### Work instruction
Each line below must be set down exactly; omit any image you find.

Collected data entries
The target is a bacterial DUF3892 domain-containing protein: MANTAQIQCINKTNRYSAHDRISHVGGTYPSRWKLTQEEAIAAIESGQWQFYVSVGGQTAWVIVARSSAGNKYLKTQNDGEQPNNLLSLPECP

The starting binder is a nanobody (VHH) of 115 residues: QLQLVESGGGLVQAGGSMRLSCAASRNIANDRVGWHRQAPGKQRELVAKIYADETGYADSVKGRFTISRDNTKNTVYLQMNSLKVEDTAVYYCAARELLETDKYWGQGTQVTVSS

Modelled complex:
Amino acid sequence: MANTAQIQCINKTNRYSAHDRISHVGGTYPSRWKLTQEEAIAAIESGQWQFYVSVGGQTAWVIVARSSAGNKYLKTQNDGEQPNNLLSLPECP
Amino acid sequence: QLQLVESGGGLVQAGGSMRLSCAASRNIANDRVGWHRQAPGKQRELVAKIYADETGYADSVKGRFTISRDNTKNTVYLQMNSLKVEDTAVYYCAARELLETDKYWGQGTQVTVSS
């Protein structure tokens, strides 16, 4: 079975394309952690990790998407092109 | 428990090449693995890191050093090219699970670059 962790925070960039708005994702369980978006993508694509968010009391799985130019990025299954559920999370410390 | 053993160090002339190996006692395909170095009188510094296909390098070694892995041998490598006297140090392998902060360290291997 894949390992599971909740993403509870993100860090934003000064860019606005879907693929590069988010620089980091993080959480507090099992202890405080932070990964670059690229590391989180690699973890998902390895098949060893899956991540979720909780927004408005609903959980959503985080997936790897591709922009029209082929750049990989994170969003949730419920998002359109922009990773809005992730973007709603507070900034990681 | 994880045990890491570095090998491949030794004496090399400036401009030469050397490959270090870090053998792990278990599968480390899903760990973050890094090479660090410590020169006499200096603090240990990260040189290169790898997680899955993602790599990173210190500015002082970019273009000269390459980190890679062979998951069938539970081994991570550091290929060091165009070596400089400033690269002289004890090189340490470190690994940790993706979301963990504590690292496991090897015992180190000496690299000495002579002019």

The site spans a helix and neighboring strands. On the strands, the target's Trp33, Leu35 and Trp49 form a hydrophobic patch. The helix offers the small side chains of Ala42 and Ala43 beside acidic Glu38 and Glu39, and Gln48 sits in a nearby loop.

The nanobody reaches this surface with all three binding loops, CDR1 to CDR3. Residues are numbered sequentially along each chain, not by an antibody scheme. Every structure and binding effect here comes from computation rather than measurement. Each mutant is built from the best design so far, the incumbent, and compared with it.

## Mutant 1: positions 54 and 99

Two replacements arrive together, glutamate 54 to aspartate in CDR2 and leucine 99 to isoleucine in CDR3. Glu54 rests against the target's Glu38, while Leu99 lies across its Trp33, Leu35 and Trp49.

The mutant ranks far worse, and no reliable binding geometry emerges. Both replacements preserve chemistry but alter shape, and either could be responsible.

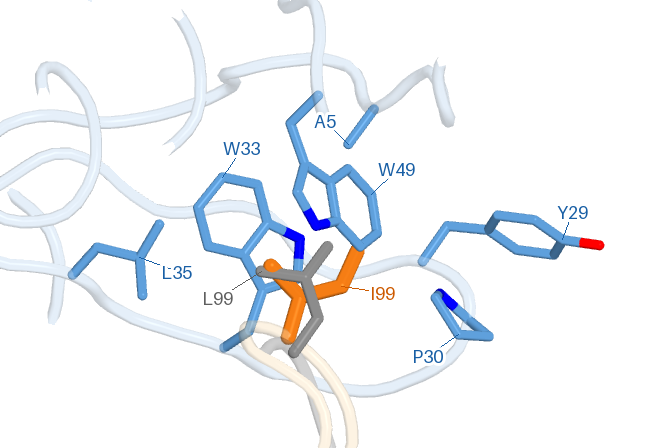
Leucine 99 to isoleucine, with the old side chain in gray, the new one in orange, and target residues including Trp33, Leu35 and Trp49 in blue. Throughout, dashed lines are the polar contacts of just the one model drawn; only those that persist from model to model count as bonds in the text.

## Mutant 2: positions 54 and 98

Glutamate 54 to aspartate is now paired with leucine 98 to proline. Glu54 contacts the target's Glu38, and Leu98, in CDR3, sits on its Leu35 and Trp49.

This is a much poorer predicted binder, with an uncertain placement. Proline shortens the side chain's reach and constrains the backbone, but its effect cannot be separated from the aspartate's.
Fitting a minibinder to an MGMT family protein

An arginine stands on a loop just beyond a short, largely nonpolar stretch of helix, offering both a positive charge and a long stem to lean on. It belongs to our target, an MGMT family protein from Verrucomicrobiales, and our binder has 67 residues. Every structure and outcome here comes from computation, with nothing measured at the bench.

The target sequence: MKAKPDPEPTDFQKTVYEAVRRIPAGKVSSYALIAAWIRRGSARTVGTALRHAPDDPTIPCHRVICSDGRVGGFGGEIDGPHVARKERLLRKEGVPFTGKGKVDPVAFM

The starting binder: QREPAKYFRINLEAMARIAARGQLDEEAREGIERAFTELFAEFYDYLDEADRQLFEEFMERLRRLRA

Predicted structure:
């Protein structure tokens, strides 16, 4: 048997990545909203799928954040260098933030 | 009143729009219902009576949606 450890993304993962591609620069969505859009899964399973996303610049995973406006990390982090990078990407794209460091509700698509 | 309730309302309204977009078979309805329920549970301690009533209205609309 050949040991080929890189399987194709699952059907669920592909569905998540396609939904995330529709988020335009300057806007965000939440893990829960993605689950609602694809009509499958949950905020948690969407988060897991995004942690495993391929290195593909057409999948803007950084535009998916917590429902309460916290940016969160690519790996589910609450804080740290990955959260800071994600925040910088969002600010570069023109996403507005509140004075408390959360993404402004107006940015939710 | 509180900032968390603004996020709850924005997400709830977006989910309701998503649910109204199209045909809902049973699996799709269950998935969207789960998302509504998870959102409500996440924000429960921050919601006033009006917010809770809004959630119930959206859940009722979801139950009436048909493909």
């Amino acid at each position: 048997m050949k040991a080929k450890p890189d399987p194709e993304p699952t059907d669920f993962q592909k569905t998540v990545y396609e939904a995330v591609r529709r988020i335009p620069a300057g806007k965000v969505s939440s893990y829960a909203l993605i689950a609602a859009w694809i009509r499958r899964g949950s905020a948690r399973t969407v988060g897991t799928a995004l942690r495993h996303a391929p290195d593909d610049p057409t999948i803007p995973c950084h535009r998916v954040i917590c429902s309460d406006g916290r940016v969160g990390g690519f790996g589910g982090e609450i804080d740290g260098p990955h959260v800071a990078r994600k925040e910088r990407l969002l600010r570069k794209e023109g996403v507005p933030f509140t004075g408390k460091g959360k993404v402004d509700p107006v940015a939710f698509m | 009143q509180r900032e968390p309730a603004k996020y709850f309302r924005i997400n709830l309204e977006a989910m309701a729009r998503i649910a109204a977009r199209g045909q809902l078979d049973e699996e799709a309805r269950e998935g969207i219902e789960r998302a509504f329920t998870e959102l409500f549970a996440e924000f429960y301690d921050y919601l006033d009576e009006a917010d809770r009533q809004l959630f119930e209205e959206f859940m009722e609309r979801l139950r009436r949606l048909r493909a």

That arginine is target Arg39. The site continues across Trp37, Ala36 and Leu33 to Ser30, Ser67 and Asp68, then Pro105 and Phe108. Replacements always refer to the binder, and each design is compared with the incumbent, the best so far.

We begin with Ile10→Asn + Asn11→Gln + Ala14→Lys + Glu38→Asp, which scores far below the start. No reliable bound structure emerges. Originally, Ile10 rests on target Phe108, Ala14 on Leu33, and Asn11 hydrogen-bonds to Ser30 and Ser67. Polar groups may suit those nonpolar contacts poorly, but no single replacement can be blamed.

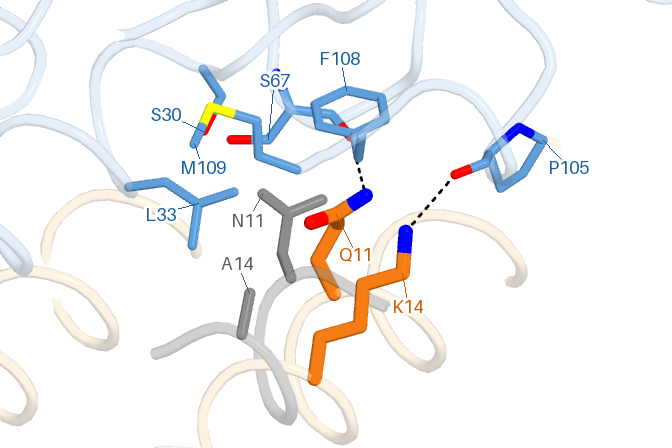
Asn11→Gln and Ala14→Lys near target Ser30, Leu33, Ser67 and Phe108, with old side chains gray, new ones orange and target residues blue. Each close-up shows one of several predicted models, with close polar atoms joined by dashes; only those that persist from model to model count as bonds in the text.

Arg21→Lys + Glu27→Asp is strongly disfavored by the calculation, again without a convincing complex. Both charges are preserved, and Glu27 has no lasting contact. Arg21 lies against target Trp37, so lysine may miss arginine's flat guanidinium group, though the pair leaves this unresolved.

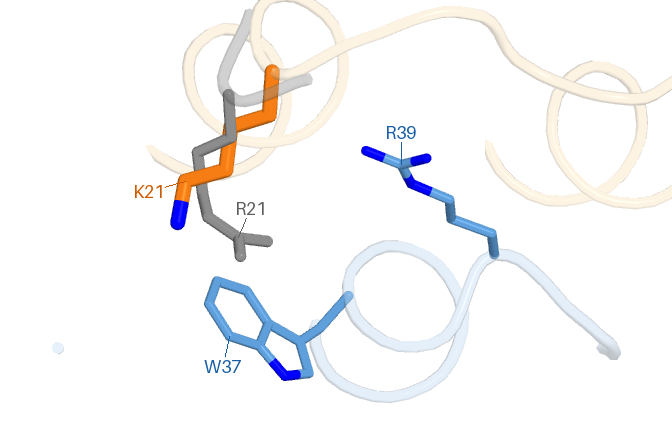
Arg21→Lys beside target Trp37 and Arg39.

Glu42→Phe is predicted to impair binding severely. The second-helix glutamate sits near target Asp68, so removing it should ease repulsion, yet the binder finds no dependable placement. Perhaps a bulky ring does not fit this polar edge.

### Task output
The target is a bacterial DUF3892 domain-containing protein: MANTAQIQCINKTNRYSAHDRISHVGGTYPSRWKLTQEEAIAAIESGQWQFYVSVGGQTAWVIVARSSAGNKYLKTQNDGEQPNNLLSLPECP

The starting binder is a nanobody (VHH) of 115 residues: QLQLVESGGGLVQAGGSMRLSCAASRNIANDRVGWHRQAPGKQRELVAKIYADETGYADSVKGRFTISRDNTKNTVYLQMNSLKVEDTAVYYCAARELLETDKYWGQGTQVTVSS

Modelled complex:
Amino acid sequence: MANTAQIQCINKTNRYSAHDRISHVGGTYPSRWKLTQEEAIAAIESGQWQFYVSVGGQTAWVIVARSSAGNKYLKTQNDGEQPNNLLSLPECP
Amino acid sequence: QLQLVESGGGLVQAGGSMRLSCAASRNIANDRVGWHRQAPGKQRELVAKIYADETGYADSVKGRFTISRDNTKNTVYLQMNSLKVEDTAVYYCAARELLETDKYWGQGTQVTVSS
């Protein structure tokens, strides 16, 4: 079975394309952690990790998407092109 | 428990090449693995890191050093090219699970670059 962790925070960039708005994702369980978006993508694509968010009391799985130019990025299954559920999370410390 | 053993160090002339190996006692395909170095009188510094296909390098070694892995041998490598006297140090392998902060360290291997 894949390992599971909740993403509870993100860090934003000064860019606005879907693929590069988010620089980091993080959480507090099992202890405080932070990964670059690229590391989180690699973890998902390895098949060893899956991540979720909780927004408005609903959980959503985080997936790897591709922009029209082929750049990989994170969003949730419920998002359109922009990773809005992730973007709603507070900034990681 | 994880045990890491570095090998491949030794004496090399400036401009030469050397490959270090870090053998792990278990599968480390899903760990973050890094090479660090410590020169006499200096603090240990990260040189290169790898997680899955993602790599990173210190500015002082970019273009000269390459980190890679062979998951069938539970081994991570550091290929060091165009070596400089400033690269002289004890090189340490470190690994940790993706979301963990504590690292496991090897015992180190000496690299000495002579002019």

The site spans a helix and neighboring strands. On the strands, the target's Trp33, Leu35 and Trp49 form a hydrophobic patch. The helix offers the small side chains of Ala42 and Ala43 beside acidic Glu38 and Glu39, and Gln48 sits in a nearby loop.

The nanobody reaches this surface with all three binding loops, CDR1 to CDR3. Residues are numbered sequentially along each chain, not by an antibody scheme. Every structure and binding effect here comes from computation rather than measurement. Each mutant is built from the best design so far, the incumbent, and compared with it.

## Mutant 1: positions 54 and 99

Two replacements arrive together, glutamate 54 to aspartate in CDR2 and leucine 99 to isoleucine in CDR3. Glu54 rests against the target's Glu38, while Leu99 lies across its Trp33, Leu35 and Trp49.

The mutant ranks far worse, and no reliable binding geometry emerges. Both replacements preserve chemistry but alter shape, and either could be responsible.

Leucine 99 to isoleucine, with the old side chain in gray, the new one in orange, and target residues including Trp33, Leu35 and Trp49 in blue. Throughout, dashed lines are the polar contacts of just the one model drawn; only those that persist from model to model count as bonds in the text.

## Mutant 2: positions 54 and 98

Glutamate 54 to aspartate is now paired with leucine 98 to proline. Glu54 contacts the target's Glu38, and Leu98, in CDR3, sits on its Leu35 and Trp49.

This is a much poorer predicted binder, with an uncertain placement. Proline shortens the side chain's reach and constrains the backbone, but its effect cannot be separated from the aspartate's.
Fitting a minibinder to an MGMT family protein

An arginine stands on a loop just beyond a short, largely nonpolar stretch of helix, offering both a positive charge and a long stem to lean on. It belongs to our target, an MGMT family protein from Verrucomicrobiales, and our binder has 67 residues. Every structure and outcome here comes from computation, with nothing measured at the bench.

The target sequence: MKAKPDPEPTDFQKTVYEAVRRIPAGKVSSYALIAAWIRRGSARTVGTALRHAPDDPTIPCHRVICSDGRVGGFGGEIDGPHVARKERLLRKEGVPFTGKGKVDPVAFM

The starting binder: QREPAKYFRINLEAMARIAARGQLDEEAREGIERAFTELFAEFYDYLDEADRQLFEEFMERLRRLRA

Predicted structure:
């Protein structure tokens, strides 16, 4: 048997990545909203799928954040260098933030 | 009143729009219902009576949606 450890993304993962591609620069969505859009899964399973996303610049995973406006990390982090990078990407794209460091509700698509 | 309730309302309204977009078979309805329920549970301690009533209205609309 050949040991080929890189399987194709699952059907669920592909569905998540396609939904995330529709988020335009300057806007965000939440893990829960993605689950609602694809009509499958949950905020948690969407988060897991995004942690495993391929290195593909057409999948803007950084535009998916917590429902309460916290940016969160690519790996589910609450804080740290990955959260800071994600925040910088969002600010570069023109996403507005509140004075408390959360993404402004107006940015939710 | 509180900032968390603004996020709850924005997400709830977006989910309701998503649910109204199209045909809902049973699996799709269950998935969207789960998302509504998870959102409500996440924000429960921050919601006033009006917010809770809004959630119930959206859940009722979801139950009436048909493909």
């Amino acid at each position: 048997m050949k040991a080929k450890p890189d399987p194709e993304p699952t059907d669920f993962q592909k569905t998540v990545y396609e939904a995330v591609r529709r988020i335009p620069a300057g806007k965000v969505s939440s893990y829960a909203l993605i689950a609602a859009w694809i009509r499958r899964g949950s905020a948690r399973t969407v988060g897991t799928a995004l942690r495993h996303a391929p290195d593909d610049p057409t999948i803007p995973c950084h535009r998916v954040i917590c429902s309460d406006g916290r940016v969160g990390g690519f790996g589910g982090e609450i804080d740290g260098p990955h959260v800071a990078r994600k925040e910088r990407l969002l600010r570069k794209e023109g996403v507005p933030f509140t004075g408390k460091g959360k993404v402004d509700p107006v940015a939710f698509m | 009143q509180r900032e968390p309730a603004k996020y709850f309302r924005i997400n709830l309204e977006a989910m309701a729009r998503i649910a109204a977009r199209g045909q809902l078979d049973e699996e799709a309805r269950e998935g969207i219902e789960r998302a509504f329920t998870e959102l409500f549970a996440e924000f429960y301690d921050y919601l006033d009576e009006a917010d809770r009533q809004l959630f119930e209205e959206f859940m009722e609309r979801l139950r009436r949606l048909r493909a």

That arginine is target Arg39. The site continues across Trp37, Ala36 and Leu33 to Ser30, Ser67 and Asp68, then Pro105 and Phe108. Replacements always refer to the binder, and each design is compared with the incumbent, the best so far.

We begin with Ile10→Asn + Asn11→Gln + Ala14→Lys + Glu38→Asp, which scores far below the start. No reliable bound structure emerges. Originally, Ile10 rests on target Phe108, Ala14 on Leu33, and Asn11 hydrogen-bonds to Ser30 and Ser67. Polar groups may suit those nonpolar contacts poorly, but no single replacement can be blamed.

Asn11→Gln and Ala14→Lys near target Ser30, Leu33, Ser67 and Phe108, with old side chains gray, new ones orange and target residues blue. Each close-up shows one of several predicted models, with close polar atoms joined by dashes; only those that persist from model to model count as bonds in the text.

Arg21→Lys + Glu27→Asp is strongly disfavored by the calculation, again without a convincing complex. Both charges are preserved, and Glu27 has no lasting contact. Arg21 lies against target Trp37, so lysine may miss arginine's flat guanidinium group, though the pair leaves this unresolved.

Arg21→Lys beside target Trp37 and Arg39.

Glu42→Phe is predicted to impair binding severely. The second-helix glutamate sits near target Asp68, so removing it should ease repulsion, yet the binder finds no dependable placement. Perhaps a bulky ring does not fit this polar edge.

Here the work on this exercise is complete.